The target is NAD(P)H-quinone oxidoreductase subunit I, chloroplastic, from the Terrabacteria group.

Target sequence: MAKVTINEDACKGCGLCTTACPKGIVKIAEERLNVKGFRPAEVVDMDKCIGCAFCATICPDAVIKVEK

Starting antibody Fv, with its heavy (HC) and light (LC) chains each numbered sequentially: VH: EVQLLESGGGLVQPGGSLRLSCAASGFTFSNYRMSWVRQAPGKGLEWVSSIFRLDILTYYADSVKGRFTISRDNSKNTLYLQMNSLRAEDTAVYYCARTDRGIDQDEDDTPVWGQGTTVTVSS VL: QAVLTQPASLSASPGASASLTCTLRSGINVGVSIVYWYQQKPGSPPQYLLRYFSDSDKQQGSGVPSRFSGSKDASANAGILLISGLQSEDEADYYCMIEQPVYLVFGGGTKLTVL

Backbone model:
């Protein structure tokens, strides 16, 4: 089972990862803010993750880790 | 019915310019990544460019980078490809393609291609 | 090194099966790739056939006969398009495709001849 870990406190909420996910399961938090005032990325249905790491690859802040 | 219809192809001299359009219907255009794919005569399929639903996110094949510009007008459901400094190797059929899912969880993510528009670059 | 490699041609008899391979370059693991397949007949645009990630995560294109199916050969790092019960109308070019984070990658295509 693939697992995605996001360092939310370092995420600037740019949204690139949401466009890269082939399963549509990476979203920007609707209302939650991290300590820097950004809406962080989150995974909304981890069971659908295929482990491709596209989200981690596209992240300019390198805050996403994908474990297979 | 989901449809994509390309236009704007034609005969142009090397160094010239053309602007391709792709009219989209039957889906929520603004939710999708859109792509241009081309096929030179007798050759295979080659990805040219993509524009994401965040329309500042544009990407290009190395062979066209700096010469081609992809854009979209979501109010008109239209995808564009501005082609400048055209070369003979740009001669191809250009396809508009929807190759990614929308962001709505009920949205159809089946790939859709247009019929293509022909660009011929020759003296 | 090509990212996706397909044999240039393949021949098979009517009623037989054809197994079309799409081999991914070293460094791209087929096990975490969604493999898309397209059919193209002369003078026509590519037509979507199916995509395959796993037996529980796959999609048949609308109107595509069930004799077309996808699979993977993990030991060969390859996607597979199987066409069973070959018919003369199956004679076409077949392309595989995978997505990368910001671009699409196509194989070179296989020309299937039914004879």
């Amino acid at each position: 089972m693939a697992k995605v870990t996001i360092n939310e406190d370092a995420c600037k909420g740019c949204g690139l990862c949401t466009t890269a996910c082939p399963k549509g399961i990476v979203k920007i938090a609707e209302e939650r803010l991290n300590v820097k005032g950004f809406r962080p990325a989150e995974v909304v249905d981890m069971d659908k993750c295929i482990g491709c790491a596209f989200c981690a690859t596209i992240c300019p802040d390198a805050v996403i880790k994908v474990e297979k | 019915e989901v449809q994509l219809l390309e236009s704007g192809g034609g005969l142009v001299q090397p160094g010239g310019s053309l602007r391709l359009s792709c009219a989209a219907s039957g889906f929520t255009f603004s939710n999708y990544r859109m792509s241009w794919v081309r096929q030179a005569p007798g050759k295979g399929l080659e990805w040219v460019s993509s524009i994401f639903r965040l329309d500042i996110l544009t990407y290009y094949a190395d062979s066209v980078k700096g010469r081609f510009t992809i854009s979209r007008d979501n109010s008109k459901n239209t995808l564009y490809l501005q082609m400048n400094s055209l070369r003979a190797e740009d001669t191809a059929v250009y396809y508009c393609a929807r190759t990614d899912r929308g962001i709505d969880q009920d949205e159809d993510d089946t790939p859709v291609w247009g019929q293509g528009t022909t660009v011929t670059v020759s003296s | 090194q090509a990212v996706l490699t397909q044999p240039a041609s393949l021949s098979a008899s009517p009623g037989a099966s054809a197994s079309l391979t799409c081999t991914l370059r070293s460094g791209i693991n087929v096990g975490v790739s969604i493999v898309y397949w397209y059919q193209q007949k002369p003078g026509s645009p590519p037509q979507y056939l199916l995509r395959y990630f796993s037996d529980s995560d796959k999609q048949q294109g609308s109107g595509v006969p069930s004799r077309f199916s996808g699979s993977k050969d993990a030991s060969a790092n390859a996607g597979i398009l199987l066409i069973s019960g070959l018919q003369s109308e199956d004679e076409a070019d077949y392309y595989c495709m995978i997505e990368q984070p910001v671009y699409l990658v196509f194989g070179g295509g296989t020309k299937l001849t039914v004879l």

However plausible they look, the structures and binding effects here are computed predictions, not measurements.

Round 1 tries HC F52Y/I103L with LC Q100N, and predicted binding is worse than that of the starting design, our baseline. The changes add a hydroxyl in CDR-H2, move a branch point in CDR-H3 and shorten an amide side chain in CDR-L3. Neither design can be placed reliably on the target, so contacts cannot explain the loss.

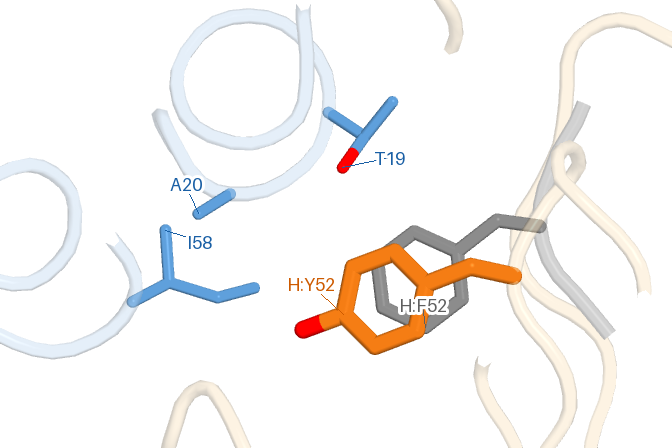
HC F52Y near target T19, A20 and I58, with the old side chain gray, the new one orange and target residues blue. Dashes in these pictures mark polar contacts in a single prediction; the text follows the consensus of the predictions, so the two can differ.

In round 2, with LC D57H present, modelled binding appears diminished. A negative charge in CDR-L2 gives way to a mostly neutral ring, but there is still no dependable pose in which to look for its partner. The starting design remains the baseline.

**Exercise prompt**
All lines of the records above with the word "side" in them are to be copied.

**Exercise output**
Round 1 tries HC F52Y/I103L with LC Q100N, and predicted binding is worse than that of the starting design, our baseline. The changes add a hydroxyl in CDR-H2, move a branch point in CDR-H3 and shorten an amide side chain in CDR-L3. Neither design can be placed reliably on the target, so contacts cannot explain the loss.
HC F52Y near target T19, A20 and I58, with the old side chain gray, the new one orange and target residues blue. Dashes in these pictures mark polar contacts in a single prediction; the text follows the consensus of the predictions, so the two can differ.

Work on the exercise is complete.